[Start of Attachment]
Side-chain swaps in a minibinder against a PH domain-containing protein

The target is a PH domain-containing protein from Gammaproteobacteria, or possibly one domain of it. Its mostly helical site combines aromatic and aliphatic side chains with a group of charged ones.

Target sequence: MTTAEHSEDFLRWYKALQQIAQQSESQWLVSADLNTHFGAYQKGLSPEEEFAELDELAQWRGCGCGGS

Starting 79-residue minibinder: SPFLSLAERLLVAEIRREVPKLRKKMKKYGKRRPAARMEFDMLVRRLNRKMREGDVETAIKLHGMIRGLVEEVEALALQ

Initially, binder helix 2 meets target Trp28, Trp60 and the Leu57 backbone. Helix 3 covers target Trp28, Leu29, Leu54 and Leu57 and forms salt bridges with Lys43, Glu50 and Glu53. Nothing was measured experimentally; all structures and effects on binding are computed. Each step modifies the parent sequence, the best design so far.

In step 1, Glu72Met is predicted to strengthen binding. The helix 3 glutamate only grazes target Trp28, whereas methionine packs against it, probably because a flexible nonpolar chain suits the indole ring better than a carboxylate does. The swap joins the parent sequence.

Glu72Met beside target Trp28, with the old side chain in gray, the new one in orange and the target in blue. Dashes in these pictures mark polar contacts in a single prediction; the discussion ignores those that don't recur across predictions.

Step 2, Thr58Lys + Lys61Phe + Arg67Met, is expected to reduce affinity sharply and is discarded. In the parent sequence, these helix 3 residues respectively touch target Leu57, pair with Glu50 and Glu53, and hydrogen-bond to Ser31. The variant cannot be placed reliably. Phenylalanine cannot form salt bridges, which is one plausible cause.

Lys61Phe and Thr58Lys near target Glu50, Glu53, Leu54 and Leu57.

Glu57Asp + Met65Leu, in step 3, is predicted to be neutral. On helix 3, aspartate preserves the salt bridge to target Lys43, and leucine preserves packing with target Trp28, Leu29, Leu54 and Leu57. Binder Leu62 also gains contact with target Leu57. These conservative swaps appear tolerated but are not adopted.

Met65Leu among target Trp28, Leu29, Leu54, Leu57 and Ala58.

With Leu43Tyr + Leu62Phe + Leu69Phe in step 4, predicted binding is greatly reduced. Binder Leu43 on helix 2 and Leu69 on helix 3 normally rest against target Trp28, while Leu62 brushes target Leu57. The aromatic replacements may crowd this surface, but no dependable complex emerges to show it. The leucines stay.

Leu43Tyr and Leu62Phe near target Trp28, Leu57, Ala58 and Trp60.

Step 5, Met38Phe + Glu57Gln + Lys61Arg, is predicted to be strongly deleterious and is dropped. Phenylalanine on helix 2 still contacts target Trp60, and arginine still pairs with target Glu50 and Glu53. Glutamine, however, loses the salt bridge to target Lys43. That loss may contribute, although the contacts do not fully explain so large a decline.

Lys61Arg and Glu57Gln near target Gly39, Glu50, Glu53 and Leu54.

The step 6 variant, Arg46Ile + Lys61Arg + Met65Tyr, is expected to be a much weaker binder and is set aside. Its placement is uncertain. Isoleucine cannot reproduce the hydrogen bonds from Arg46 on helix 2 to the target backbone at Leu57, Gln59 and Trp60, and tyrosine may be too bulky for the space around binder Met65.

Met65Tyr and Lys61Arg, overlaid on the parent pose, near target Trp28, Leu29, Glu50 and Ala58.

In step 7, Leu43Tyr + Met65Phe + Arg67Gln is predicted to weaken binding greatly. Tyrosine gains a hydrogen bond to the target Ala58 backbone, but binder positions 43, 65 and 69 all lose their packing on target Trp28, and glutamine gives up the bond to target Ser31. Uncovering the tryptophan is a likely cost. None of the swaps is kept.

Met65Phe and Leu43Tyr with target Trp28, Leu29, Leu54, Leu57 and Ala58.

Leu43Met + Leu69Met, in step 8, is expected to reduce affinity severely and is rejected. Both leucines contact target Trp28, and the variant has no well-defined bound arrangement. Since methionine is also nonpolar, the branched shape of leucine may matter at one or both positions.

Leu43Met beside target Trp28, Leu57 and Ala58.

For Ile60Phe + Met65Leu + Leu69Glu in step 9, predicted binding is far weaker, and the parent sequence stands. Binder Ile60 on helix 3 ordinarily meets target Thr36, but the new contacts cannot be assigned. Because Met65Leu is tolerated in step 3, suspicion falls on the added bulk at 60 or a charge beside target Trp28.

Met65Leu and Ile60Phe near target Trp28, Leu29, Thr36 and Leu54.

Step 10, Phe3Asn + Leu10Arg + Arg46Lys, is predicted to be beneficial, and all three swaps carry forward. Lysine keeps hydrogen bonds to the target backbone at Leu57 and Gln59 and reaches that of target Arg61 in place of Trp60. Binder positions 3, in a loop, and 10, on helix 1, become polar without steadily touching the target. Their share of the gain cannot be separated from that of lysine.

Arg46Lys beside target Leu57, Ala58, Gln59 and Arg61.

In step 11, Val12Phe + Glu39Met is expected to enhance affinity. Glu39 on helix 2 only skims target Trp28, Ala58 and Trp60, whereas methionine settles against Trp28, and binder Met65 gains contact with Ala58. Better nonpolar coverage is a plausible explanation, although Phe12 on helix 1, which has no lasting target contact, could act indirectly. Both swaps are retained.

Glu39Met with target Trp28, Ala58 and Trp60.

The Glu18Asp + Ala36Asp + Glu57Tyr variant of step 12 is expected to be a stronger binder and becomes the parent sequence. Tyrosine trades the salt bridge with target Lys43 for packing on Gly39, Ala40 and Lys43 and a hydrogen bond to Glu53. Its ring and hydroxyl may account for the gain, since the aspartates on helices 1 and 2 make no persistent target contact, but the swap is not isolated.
[End of Attachment]
▶ **Directions for this task**: Please transcribe the data exactly from its first line. End with the line that contains "The target is".

▶ **Answer to this exercise**:
Side-chain swaps in a minibinder against a PH domain-containing protein

The target is a PH domain-containing protein from Gammaproteobacteria, or possibly one domain of it. Its mostly helical site combines aromatic and aliphatic side chains with a group of charged ones.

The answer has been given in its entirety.